ЧАСТО СОВЕЩАТЬСЯ И ВСЕГДА ВСЕ РЕШАТЬ САМОМУ
1. Париж, забытый город
Опытный и осторожный, король Франции умел извлекать уроки из прошлого, которого он не застал, но которое, будучи недавним, оставалось в памяти в образах беспорядков и насилия. Отец и советники научили его остерегаться Парижа. В противоположность другим городам в королевстве он все еще казался очень опасным и во всяком случае ненадежным. Тогда в нем проживали более ста тысяч жителей, против двадцати-тридцати тысяч в Руане. Этот город сотрясали социальные бури, он был уязвимым, способным восстать и последовать за проповедниками любого толка, за принцами крови с плотно набитыми кошельками и хорошо подвешенными языками, раздающими направо и налево обещания и бочки с вином, или за вдохновенными ораторами, призывающими к справедливости без всякого риска для самих себя, разглагольствующими о Божьем гневе и Страшном суде. Карл V, будучи дофином, а потом Карл VI оказались заперты в Париже, постоянно подвергаясь опасности, и многие их чиновники расстались там с жизнью. Осознание этих угроз было вызвано и жуткой резней в майскую ночь 1418 года, когда от десяти до двадцати тысяч человек — мужчин, женщин и детей, — признанных (зачастую по ошибке) сторонниками арманьяков, были убиты в тюрьмах и на улицах.
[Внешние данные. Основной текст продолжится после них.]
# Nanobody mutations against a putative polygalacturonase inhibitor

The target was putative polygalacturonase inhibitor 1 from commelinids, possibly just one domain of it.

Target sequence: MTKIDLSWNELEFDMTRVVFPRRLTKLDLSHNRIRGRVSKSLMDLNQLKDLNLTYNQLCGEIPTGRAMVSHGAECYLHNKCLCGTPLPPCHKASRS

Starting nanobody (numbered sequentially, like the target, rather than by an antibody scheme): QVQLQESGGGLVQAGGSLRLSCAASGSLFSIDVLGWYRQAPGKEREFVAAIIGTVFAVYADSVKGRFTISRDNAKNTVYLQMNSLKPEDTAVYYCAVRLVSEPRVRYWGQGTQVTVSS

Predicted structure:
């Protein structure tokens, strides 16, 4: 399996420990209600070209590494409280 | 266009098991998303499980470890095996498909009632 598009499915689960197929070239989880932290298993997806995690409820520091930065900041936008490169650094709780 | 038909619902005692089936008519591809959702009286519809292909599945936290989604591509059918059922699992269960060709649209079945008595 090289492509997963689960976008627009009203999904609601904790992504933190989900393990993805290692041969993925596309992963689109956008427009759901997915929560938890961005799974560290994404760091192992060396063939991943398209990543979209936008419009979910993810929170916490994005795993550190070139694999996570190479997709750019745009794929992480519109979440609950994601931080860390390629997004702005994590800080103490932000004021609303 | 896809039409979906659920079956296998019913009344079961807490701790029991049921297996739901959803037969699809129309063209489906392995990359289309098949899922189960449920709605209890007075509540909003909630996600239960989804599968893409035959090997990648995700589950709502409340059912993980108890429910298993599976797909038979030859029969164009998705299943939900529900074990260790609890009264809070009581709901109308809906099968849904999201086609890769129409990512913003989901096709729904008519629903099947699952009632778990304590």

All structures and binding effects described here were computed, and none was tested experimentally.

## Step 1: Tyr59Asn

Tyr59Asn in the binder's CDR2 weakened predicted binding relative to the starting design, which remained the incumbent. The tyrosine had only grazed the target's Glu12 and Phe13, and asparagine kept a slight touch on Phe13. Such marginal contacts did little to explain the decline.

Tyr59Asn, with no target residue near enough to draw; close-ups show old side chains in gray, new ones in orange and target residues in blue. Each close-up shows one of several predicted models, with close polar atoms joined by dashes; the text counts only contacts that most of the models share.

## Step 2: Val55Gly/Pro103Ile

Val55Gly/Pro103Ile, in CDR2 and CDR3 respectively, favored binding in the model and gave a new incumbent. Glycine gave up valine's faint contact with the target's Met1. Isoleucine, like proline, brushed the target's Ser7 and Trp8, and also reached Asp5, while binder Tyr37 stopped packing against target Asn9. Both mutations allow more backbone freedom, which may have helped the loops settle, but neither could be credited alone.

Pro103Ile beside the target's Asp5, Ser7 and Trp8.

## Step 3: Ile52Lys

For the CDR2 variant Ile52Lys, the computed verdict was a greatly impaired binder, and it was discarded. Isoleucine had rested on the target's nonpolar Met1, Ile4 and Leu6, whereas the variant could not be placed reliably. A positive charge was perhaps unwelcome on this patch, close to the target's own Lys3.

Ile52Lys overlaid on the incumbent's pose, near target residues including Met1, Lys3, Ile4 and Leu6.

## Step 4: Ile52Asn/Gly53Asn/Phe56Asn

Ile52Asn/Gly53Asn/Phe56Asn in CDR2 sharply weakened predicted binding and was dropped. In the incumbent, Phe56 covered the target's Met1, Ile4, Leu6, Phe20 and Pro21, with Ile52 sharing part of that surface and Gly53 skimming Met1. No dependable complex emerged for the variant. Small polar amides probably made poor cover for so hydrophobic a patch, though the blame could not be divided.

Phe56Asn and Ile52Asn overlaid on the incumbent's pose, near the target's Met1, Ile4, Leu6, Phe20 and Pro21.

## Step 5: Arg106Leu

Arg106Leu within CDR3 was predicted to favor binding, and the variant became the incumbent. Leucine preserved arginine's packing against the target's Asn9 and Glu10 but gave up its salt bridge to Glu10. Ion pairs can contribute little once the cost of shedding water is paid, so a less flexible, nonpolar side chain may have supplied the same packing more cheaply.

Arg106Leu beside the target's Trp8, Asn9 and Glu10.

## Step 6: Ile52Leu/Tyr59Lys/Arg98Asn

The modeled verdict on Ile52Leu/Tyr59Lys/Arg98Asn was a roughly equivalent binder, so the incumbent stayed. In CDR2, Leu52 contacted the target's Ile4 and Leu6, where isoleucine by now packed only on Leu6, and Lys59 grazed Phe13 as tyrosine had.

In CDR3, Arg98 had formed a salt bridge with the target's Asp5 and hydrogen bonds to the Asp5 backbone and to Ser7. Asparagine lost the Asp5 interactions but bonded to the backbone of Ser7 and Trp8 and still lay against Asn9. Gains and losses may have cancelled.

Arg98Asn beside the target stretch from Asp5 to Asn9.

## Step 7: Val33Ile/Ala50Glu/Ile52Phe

Карл VII был тогда дофином, ему чудом удалось бежать из города, находившегося во власти толпы, которую уже не мог обуздать ни один трибун. Став королем, он сумел подчинить себе этот город только после четырнадцати лет сражений, но так и не обосновался в нем по-настоящему. Он только наезжал в столицу на краткое время, положив тем самым начало длительному периоду отсутствия здесь монарха, вплоть до наследников Франциска I. Все время находясь на подозрении, город лишился двора, чужеземных купцов и крупных финансистов. Дела пришли в упадок, денег стало не хватать; художники отправились творить сначала в Бурж, потом в города и замки в центре страны. То, что мы обычно называем эпохой «замков Луары», сначала было эпохой замков на реках Шер или Эндр и стало следствием не каприза, а выверенного политического решения. Речь шла не о возвращении к природе, не об играх в пастушков среди полей, а об управлении вдали от угроз и давления уличной толпы.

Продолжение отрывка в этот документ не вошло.